▸ **What you should do**: Your output should be the lines of the entries below, exactly, from the first one through the line that holds "structure tokens, strides".

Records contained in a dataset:
+ + +

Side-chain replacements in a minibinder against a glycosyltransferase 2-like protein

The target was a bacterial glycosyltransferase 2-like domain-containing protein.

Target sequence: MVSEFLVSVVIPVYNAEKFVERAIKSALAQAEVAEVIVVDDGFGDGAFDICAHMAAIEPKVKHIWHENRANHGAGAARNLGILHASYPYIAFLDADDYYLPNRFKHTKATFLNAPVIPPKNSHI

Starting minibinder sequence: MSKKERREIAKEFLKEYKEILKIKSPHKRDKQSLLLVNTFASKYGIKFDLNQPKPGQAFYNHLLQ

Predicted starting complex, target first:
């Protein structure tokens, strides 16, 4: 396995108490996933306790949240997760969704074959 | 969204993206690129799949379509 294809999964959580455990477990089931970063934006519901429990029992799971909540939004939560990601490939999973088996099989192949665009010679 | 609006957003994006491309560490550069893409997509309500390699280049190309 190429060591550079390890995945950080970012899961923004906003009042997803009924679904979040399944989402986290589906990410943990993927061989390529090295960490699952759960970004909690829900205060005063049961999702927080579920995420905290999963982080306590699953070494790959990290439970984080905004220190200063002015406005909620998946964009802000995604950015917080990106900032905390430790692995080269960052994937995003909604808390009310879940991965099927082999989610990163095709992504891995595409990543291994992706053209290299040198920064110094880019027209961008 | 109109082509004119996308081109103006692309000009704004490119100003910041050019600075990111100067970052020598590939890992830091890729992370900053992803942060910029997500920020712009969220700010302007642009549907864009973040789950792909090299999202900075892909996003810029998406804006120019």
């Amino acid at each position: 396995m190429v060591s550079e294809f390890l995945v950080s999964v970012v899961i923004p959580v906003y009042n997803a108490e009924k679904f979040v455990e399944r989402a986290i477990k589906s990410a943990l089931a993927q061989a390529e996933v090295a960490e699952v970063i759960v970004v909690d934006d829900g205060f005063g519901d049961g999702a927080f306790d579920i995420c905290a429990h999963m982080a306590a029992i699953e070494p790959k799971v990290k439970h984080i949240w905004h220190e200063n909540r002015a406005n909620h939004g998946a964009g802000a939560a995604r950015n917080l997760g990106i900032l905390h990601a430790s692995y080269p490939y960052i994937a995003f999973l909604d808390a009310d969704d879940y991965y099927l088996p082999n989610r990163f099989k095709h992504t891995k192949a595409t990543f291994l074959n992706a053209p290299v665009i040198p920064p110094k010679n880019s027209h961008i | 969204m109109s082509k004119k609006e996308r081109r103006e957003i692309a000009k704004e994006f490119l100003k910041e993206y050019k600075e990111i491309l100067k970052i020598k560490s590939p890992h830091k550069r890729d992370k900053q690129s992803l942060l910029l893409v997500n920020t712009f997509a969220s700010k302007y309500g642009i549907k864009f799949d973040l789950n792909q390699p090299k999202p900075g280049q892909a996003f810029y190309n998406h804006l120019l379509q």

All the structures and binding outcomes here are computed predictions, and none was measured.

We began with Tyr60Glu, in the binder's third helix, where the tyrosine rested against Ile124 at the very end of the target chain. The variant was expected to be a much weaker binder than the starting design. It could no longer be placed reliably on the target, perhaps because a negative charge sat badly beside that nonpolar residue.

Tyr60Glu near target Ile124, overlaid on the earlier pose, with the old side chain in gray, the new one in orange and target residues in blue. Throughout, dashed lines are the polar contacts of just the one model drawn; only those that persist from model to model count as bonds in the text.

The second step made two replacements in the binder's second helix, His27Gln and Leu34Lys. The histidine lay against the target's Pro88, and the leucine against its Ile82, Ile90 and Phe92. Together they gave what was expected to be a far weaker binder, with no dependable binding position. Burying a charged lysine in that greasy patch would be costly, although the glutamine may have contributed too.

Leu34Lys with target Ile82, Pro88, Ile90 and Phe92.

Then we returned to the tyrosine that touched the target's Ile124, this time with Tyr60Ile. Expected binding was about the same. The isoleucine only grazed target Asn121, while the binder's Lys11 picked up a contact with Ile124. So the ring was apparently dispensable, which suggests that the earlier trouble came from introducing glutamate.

+ + +

▸ **Answer to this task**:
Side-chain replacements in a minibinder against a glycosyltransferase 2-like protein

The target was a bacterial glycosyltransferase 2-like domain-containing protein.

Target sequence: MVSEFLVSVVIPVYNAEKFVERAIKSALAQAEVAEVIVVDDGFGDGAFDICAHMAAIEPKVKHIWHENRANHGAGAARNLGILHASYPYIAFLDADDYYLPNRFKHTKATFLNAPVIPPKNSHI

Starting minibinder sequence: MSKKERREIAKEFLKEYKEILKIKSPHKRDKQSLLLVNTFASKYGIKFDLNQPKPGQAFYNHLLQ

Predicted starting complex, target first:
């Protein structure tokens, strides 16, 4: 396995108490996933306790949240997760969704074959 | 969204993206690129799949379509 294809999964959580455990477990089931970063934006519901429990029992799971909540939004939560990601490939999973088996099989192949665009010679 | 609006957003994006491309560490550069893409997509309500390699280049190309 190429060591550079390890995945950080970012899961923004906003009042997803009924679904979040399944989402986290589906990410943990993927061989390529090295960490699952759960970004909690829900205060005063049961999702927080579920995420905290999963982080306590699953070494790959990290439970984080905004220190200063002015406005909620998946964009802000995604950015917080990106900032905390430790692995080269960052994937995003909604808390009310879940991965099927082999989610990163095709992504891995595409990543291994992706053209290299040198920064110094880019027209961008 | 109109082509004119996308081109103006692309000009704004490119100003910041050019600075990111100067970052020598590939890992830091890729992370900053992803942060910029997500920020712009969220700010302007642009549907864009973040789950792909090299999202900075892909996003810029998406804006120019």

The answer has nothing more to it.